[[ MATERIALS PROVIDED, beginning ]]

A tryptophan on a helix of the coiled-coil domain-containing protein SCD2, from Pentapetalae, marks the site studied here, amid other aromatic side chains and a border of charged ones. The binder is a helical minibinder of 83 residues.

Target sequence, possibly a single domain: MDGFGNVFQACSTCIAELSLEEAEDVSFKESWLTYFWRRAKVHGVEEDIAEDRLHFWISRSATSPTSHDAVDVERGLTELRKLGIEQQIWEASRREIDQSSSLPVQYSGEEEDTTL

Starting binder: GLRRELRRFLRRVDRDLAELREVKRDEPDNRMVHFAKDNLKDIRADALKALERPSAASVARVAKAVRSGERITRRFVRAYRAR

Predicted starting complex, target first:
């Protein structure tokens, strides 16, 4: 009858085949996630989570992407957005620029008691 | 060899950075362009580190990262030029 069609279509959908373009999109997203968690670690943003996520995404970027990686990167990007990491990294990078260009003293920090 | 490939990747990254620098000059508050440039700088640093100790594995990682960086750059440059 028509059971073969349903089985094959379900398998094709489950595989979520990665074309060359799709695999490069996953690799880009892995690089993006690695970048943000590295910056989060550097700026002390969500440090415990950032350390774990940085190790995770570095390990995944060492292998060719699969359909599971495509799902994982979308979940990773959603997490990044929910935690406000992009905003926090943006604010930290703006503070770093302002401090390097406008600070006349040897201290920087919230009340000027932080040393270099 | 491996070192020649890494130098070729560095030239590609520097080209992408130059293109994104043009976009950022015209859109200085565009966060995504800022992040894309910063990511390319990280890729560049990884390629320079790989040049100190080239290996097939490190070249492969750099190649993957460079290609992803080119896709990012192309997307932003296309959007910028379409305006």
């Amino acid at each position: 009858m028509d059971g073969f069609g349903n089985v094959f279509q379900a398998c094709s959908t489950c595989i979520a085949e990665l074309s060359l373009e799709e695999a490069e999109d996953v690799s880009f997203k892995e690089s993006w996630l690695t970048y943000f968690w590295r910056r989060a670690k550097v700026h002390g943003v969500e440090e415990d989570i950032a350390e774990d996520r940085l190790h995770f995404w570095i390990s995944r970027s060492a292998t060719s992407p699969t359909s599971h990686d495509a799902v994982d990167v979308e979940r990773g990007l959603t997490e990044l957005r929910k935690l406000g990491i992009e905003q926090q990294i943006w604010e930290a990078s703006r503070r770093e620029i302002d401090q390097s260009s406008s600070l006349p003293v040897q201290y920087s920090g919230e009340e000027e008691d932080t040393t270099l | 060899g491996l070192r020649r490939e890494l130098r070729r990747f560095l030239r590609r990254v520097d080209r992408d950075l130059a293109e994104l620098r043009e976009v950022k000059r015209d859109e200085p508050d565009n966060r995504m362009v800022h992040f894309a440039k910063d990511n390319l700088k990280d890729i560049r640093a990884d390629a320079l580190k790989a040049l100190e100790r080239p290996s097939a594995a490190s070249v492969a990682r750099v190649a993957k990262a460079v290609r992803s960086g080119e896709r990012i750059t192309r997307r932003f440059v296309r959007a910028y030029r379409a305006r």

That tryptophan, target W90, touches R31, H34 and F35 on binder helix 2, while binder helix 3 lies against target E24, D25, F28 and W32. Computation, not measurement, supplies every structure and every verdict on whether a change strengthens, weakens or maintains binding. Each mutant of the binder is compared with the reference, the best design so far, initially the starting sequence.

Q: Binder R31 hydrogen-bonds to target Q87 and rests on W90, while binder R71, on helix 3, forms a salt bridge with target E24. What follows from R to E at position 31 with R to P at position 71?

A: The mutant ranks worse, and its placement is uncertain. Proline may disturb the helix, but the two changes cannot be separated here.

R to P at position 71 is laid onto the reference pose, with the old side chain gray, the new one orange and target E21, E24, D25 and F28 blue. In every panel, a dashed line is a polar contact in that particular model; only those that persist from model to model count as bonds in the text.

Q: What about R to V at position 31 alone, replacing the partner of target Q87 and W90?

[[ MATERIALS PROVIDED, end ]]

> **YOUR INSTRUCTIONS**: From the entries above, pull out each line that includes "helix".

> **ANSWER SPACE**:
A tryptophan on a helix of the coiled-coil domain-containing protein SCD2, from Pentapetalae, marks the site studied here, amid other aromatic side chains and a border of charged ones. The binder is a helical minibinder of 83 residues.
That tryptophan, target W90, touches R31, H34 and F35 on binder helix 2, while binder helix 3 lies against target E24, D25, F28 and W32. Computation, not measurement, supplies every structure and every verdict on whether a change strengthens, weakens or maintains binding. Each mutant of the binder is compared with the reference, the best design so far, initially the starting sequence.
Q: Binder R31 hydrogen-bonds to target Q87 and rests on W90, while binder R71, on helix 3, forms a salt bridge with target E24. What follows from R to E at position 31 with R to P at position 71?
A: The mutant ranks worse, and its placement is uncertain. Proline may disturb the helix, but the two changes cannot be separated here.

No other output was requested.